Pierwsze oceny konsolowego wydania 7 Days to Die pokazują, że nie jest to wielki hit na miarę wielu pozycji z żywymi trupami w roli głównej. Odnoszę jednak wrażenie, że dopiero gameplay potrafi pokazać skalę tego projektu. Kilka lat temu tak wyglądały wczesne wersje Alpha.
7 Days to Die może się teraz pochwalić ocenami na poziomie 33% i patrząc na poniższy materiał jestem przekonany, że ta średnia i tak jest zawyżona. Gra pod względem oprawy wygląda źle, ale gdy do akcji wkracza zombie, to jesteśmy świadkami prawdziwego komizmu. Wygląd, odgłosy, reakcja i ta śmierć… Dziwię się, że deweloperzy wrzucili taką pozycje na rynek.

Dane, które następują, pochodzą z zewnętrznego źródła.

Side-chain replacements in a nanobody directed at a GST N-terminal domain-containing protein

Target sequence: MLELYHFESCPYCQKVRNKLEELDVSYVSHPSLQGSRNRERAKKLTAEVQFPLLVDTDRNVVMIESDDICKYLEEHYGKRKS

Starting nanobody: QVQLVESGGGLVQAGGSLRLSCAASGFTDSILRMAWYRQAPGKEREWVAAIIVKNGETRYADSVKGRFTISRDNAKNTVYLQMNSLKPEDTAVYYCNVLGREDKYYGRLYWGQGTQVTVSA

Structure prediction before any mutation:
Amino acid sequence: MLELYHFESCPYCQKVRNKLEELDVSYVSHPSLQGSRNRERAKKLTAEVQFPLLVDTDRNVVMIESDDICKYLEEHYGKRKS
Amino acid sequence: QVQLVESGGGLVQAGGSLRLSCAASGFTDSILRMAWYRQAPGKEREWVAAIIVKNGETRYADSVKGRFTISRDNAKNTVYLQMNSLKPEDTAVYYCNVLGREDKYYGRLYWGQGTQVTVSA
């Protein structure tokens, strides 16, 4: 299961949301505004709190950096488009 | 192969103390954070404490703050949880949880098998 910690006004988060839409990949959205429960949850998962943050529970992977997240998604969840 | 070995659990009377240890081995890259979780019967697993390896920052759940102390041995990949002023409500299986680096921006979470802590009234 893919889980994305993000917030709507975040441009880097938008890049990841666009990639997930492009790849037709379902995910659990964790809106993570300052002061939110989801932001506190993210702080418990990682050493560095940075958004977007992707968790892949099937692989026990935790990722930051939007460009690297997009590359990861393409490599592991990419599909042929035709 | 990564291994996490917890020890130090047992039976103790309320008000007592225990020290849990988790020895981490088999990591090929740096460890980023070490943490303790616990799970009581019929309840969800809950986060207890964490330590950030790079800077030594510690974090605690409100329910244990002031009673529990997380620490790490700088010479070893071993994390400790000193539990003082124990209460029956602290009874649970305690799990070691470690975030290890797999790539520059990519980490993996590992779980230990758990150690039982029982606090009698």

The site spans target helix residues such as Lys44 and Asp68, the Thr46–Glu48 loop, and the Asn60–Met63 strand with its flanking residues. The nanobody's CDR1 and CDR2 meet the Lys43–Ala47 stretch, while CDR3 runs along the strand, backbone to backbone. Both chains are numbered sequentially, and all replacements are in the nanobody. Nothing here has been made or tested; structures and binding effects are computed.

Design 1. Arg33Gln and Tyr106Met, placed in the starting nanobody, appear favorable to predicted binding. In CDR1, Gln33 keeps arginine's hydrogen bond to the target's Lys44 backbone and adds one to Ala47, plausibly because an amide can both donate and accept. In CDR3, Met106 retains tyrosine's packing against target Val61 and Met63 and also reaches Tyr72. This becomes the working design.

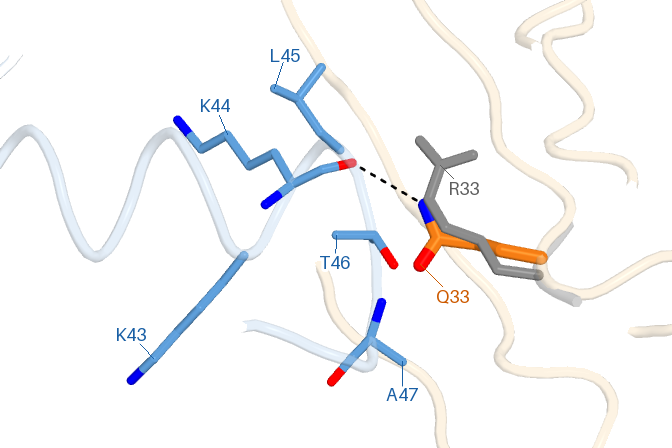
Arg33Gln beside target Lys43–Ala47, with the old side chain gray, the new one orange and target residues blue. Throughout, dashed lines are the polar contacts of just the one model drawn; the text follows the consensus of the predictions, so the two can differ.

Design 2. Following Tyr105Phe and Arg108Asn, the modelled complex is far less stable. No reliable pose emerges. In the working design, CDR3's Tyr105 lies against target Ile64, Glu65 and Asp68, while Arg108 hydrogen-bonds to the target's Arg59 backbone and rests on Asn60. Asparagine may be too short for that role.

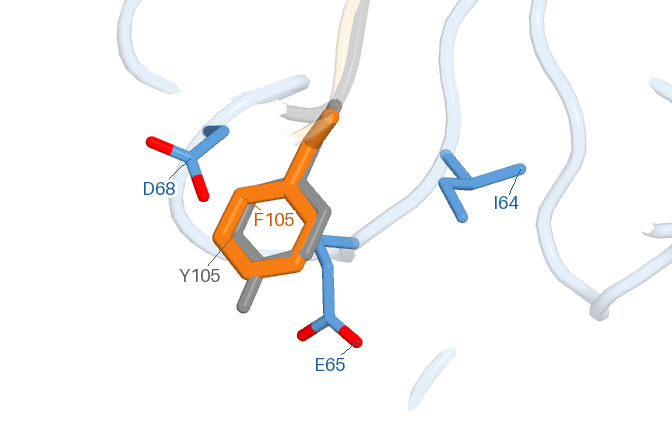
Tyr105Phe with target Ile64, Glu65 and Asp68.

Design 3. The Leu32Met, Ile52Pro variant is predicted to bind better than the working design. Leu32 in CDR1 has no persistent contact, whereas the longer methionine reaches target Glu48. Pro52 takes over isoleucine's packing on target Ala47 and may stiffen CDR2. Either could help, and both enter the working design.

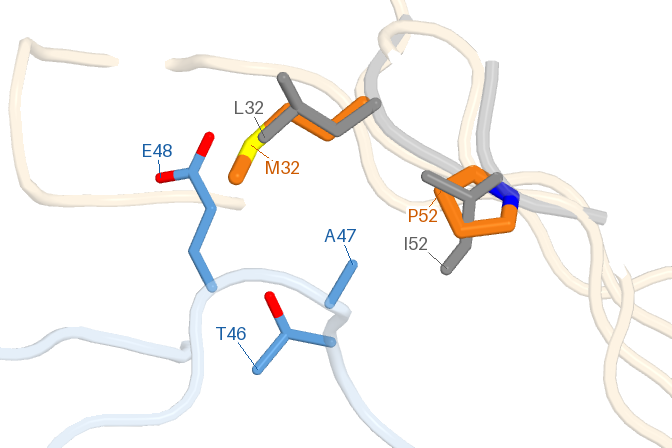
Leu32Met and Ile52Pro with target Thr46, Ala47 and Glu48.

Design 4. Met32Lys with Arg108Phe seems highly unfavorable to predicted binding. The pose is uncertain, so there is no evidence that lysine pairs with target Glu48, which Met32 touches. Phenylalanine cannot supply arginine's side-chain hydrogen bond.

Rozumiem chęć zarobku, ale jeszcze kilka lat temu podobnymi projektami zajmowali się testerzy na początku swojej pracy.
Pewnie w niedalekiej przyszłości pojawi się stosowne oświadczenie twórców, którzy obiecają łatki i poprawę… Wszystkiego, ale czy tak to powinno wyglądać? Szkoda, że na aktualnej generacji na sprzęcie Microsoftu oraz Sony pojawiają się takie „hity”.



Muszę jednak wspomnieć, że koncepcja 7 Days to Die zapowiadała się dobrze – w tytule trafiamy do świata, w którym musimy poradzić sobie z biegającymi truposzami, a projekt posiada rozbudowany system tworzenia przedmiotów oraz budynków.